English actor (born 1980)

Fraser Stuart Ayres (born 1980) is an English actor, best known for his role as Clint in the BBC comedy series The Smoking Room.

Ayres first joined the youth core at the Haymarket Theatre in Leicester and has done other television including Bella and The Boys, Unconditional Love, London's Burning, The Vice and Trail of Guilt. His stage work brought him Best Actor awards for his performance in The People Next Door and he has also starred in Ramayana, Telling Tales, Four and Bluebird, Workers Writes, Vurt, Sandman, and the world premiere of Philip Ridley's Mercury Fur. His film work includes Revenger's Tragedy, Intimacy, It Was An Accident, Speak Like A Child, Dinner For Two, Rage, and Kevin & Perry Go Large. He played "Ray" in the BBC Three drama pilot West 10 LDN (also known as W10 LDN). In 2007, Ayres appeared in Little Miss Jocelyn and in 2011, he starred in the one off BBC Christmas show, Lapland. In 2015 Ayres appeared as Theo Bainbridge in the ITV series Midsomer Murders episode 17.2 "Murder by Magic".

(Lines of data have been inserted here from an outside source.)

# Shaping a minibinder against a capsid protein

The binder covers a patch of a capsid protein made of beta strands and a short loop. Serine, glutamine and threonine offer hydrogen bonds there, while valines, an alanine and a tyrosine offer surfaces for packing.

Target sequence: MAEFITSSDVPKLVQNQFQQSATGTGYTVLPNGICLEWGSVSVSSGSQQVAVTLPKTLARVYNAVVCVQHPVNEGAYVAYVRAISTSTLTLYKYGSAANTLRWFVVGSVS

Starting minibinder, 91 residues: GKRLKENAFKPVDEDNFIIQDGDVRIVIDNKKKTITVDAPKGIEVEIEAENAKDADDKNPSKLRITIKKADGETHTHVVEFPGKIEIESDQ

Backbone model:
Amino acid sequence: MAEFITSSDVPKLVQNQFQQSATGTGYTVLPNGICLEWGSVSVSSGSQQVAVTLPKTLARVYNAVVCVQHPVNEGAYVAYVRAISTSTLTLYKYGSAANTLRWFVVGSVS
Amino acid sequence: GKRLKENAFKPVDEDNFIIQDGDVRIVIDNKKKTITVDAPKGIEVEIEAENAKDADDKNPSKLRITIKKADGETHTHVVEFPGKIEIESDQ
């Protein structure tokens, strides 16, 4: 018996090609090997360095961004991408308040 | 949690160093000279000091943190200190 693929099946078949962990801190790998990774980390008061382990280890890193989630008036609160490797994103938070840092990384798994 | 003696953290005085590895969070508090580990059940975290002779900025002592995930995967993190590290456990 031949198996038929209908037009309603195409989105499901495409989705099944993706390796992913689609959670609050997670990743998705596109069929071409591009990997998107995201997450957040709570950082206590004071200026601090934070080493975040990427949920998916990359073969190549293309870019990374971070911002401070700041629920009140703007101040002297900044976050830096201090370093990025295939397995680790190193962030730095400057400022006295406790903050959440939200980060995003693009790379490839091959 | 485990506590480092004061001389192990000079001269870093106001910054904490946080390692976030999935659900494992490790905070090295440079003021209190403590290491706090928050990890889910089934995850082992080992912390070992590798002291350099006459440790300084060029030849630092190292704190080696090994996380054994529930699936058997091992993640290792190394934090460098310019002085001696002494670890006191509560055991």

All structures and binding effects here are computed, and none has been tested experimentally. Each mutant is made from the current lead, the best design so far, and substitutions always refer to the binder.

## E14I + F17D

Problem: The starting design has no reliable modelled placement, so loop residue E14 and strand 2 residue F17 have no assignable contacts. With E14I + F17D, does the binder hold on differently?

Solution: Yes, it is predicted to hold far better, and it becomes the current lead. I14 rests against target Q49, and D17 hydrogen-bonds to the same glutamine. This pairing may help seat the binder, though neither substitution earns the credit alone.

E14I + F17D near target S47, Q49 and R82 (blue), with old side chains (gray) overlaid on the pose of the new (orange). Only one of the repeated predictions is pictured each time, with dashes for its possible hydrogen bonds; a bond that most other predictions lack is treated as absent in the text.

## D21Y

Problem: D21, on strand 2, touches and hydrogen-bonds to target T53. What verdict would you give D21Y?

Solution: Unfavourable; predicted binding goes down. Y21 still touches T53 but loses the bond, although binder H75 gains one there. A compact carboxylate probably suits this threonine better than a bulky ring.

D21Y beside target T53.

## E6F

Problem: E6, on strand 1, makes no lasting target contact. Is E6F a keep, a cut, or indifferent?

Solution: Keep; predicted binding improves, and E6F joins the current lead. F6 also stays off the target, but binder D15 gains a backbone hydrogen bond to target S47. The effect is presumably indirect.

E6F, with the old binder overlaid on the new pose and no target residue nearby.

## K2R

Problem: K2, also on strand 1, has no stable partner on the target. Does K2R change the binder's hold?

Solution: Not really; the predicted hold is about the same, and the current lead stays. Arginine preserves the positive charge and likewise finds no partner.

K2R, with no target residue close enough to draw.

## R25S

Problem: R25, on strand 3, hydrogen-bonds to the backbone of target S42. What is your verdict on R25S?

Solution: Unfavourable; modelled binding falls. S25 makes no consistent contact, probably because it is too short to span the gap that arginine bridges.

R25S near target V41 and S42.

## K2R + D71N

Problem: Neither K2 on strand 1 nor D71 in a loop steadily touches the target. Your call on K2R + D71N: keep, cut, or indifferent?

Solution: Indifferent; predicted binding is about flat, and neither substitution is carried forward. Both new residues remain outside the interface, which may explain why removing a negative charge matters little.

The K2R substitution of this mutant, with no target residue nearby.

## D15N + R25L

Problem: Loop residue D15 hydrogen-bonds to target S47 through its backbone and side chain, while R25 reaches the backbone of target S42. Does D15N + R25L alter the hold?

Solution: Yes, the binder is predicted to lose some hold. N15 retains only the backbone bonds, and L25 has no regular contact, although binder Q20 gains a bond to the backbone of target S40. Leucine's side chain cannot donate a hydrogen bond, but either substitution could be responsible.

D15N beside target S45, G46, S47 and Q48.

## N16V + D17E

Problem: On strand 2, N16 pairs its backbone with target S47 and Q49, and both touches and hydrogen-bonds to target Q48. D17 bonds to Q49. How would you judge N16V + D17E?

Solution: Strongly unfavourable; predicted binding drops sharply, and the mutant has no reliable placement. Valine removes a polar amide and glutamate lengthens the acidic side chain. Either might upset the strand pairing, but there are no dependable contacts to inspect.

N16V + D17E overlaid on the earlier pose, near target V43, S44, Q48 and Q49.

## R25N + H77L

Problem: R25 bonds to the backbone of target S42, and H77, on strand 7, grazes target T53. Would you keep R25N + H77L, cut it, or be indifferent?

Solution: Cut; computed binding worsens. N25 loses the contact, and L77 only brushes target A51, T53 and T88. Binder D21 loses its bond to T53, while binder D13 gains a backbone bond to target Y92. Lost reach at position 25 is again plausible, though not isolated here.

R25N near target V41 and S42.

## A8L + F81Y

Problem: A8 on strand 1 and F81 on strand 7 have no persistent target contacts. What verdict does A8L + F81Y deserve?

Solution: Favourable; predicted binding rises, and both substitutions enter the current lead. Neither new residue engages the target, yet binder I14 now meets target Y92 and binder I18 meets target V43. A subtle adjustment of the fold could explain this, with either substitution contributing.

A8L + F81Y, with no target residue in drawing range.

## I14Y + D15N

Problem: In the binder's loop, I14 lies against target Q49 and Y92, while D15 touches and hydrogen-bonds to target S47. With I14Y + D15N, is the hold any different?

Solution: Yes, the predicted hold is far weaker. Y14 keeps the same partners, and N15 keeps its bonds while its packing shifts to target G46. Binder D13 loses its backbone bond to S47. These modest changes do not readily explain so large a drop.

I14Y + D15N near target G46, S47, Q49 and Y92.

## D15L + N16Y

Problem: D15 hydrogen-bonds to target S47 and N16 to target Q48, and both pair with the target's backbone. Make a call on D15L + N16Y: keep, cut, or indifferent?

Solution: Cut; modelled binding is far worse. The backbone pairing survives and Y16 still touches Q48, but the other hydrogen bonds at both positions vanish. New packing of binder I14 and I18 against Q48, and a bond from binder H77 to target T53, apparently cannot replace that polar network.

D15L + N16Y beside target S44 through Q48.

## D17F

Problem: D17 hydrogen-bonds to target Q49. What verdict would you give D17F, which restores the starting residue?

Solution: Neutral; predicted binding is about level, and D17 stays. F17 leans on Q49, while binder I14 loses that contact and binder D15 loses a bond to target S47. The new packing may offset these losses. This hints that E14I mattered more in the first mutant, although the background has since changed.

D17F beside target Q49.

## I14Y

In 2016, Ayres joined the cast of the Talawa Theatre Company and Royal Exchange Manchester co-production of King Lear. The Daily Telegraph praised "Fraser Ayres’s chillingly sociopathic Edmund, the amoral face of an emerging, modern calculating politics", while '"The Guardian said "Ayres is one of the most dangerously unstable Edmunds of recent times". The Manchester Evening News noted that "Fraser Ayres near re-writes the scale of Edmund's anger towards his illegitimate father the Earl of Gloucester (Philip Whitchurch)".

During 2017 he was cast in the part of Rich Collis, a menacing drug dealer and money launderer, in the long-running ITV continuing drama Coronation Street.